The problem: Find the line in the entries below that contains "F53I appears with". Repeat it exactly, and every line after it through the line that contains "## Around target Y91, Q68 and R71".

Extracted records:
-=-=-=-=-
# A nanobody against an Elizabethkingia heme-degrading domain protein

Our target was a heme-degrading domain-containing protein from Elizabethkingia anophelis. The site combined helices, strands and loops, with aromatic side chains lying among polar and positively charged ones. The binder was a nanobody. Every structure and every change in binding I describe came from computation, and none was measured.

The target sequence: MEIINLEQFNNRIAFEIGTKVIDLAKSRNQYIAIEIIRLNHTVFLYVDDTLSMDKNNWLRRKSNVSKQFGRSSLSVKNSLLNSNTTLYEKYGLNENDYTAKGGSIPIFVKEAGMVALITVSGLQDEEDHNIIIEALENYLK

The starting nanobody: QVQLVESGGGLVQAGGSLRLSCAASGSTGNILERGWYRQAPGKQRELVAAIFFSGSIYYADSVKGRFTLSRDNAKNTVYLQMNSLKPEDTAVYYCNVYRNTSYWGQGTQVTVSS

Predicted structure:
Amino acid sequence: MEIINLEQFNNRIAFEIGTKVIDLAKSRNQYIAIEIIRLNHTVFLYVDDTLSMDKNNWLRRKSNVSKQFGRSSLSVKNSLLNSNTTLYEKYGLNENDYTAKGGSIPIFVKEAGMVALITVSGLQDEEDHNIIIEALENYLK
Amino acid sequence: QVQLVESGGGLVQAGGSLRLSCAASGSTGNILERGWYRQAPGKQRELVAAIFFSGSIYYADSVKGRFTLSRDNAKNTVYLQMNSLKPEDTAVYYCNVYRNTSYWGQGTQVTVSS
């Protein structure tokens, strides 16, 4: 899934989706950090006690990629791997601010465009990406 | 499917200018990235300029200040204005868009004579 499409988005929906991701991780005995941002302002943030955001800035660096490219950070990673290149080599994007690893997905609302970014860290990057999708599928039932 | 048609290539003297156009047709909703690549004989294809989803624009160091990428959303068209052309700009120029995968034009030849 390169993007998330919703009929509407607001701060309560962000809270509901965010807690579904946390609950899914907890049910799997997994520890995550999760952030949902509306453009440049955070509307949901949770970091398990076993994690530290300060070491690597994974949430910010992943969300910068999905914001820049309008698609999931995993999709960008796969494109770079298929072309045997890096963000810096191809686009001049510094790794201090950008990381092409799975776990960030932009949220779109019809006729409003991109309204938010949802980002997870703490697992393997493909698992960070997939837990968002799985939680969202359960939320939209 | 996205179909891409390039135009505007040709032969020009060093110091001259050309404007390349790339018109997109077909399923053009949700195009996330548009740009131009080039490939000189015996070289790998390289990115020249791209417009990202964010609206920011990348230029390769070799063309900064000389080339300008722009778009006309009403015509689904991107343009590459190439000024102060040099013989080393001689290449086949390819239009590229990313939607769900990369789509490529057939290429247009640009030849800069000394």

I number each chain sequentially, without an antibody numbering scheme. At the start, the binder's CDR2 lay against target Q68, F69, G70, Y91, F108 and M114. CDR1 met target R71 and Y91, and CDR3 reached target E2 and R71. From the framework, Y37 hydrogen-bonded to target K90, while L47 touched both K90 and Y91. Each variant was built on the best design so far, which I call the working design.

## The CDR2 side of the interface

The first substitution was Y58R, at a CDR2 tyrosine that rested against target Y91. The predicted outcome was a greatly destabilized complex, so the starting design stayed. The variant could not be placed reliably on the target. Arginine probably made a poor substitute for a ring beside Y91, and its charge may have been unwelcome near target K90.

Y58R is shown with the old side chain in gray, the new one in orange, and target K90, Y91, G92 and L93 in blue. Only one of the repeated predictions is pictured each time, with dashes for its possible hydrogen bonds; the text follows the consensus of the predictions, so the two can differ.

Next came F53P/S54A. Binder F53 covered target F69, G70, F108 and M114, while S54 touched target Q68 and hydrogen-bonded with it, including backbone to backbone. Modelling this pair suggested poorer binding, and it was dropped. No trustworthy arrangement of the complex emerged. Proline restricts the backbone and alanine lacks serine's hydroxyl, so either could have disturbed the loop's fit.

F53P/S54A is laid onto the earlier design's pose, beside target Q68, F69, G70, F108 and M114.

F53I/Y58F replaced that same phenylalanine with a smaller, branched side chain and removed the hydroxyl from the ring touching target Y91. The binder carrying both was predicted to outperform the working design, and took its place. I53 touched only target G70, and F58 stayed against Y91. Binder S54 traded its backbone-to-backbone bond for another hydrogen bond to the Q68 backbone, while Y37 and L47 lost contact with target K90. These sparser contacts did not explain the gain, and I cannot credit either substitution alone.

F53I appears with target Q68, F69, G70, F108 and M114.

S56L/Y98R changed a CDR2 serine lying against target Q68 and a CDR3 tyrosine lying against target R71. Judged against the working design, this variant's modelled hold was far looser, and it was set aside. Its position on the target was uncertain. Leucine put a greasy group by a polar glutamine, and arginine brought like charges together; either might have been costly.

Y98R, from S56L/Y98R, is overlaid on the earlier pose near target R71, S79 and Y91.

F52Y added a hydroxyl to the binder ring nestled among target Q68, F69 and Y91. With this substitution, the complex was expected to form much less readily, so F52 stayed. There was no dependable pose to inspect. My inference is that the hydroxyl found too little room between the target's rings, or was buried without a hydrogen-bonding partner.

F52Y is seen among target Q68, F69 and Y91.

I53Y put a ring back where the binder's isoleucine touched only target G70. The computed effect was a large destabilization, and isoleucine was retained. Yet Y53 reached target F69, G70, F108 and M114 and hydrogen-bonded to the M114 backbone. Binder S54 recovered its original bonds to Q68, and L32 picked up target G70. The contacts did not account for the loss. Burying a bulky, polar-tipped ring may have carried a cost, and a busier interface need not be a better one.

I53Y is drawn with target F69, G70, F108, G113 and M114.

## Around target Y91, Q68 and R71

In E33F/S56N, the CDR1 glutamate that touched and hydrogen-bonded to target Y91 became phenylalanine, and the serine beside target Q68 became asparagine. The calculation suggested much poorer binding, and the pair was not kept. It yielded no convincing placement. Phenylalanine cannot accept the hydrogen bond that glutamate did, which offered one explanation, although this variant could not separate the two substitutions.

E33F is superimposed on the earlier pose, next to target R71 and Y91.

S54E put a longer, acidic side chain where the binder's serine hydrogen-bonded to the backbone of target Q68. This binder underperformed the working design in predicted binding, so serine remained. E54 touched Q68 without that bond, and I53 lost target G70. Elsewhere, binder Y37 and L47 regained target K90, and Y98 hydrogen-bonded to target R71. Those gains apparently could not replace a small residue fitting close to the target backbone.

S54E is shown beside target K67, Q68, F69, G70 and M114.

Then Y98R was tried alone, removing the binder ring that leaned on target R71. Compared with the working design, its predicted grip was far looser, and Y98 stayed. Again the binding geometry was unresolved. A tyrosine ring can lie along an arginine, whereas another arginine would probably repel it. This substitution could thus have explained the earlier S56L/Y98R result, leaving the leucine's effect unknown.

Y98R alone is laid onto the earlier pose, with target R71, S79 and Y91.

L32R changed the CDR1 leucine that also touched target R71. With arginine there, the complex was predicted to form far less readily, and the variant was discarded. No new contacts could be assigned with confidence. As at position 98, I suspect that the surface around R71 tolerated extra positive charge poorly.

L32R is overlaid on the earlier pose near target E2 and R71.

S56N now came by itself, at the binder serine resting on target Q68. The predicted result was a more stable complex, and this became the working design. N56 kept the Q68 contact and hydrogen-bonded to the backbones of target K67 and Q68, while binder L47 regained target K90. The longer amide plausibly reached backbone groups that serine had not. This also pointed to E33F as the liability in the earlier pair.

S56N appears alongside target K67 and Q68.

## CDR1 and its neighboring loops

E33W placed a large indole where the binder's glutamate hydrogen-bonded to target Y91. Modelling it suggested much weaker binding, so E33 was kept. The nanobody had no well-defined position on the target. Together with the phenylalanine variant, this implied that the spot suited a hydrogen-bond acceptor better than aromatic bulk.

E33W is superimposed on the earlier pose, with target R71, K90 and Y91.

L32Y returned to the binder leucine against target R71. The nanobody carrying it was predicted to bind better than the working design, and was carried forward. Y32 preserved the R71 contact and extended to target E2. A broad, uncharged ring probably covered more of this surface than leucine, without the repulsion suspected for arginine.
-=-=-=-=-
Solution for this problem:
F53I appears with target Q68, F69, G70, F108 and M114.

S56L/Y98R changed a CDR2 serine lying against target Q68 and a CDR3 tyrosine lying against target R71. Judged against the working design, this variant's modelled hold was far looser, and it was set aside. Its position on the target was uncertain. Leucine put a greasy group by a polar glutamine, and arginine brought like charges together; either might have been costly.

Y98R, from S56L/Y98R, is overlaid on the earlier pose near target R71, S79 and Y91.

F52Y added a hydroxyl to the binder ring nestled among target Q68, F69 and Y91. With this substitution, the complex was expected to form much less readily, so F52 stayed. There was no dependable pose to inspect. My inference is that the hydroxyl found too little room between the target's rings, or was buried without a hydrogen-bonding partner.

F52Y is seen among target Q68, F69 and Y91.

I53Y put a ring back where the binder's isoleucine touched only target G70. The computed effect was a large destabilization, and isoleucine was retained. Yet Y53 reached target F69, G70, F108 and M114 and hydrogen-bonded to the M114 backbone. Binder S54 recovered its original bonds to Q68, and L32 picked up target G70. The contacts did not account for the loss. Burying a bulky, polar-tipped ring may have carried a cost, and a busier interface need not be a better one.

I53Y is drawn with target F69, G70, F108, G113 and M114.

## Around target Y91, Q68 and R71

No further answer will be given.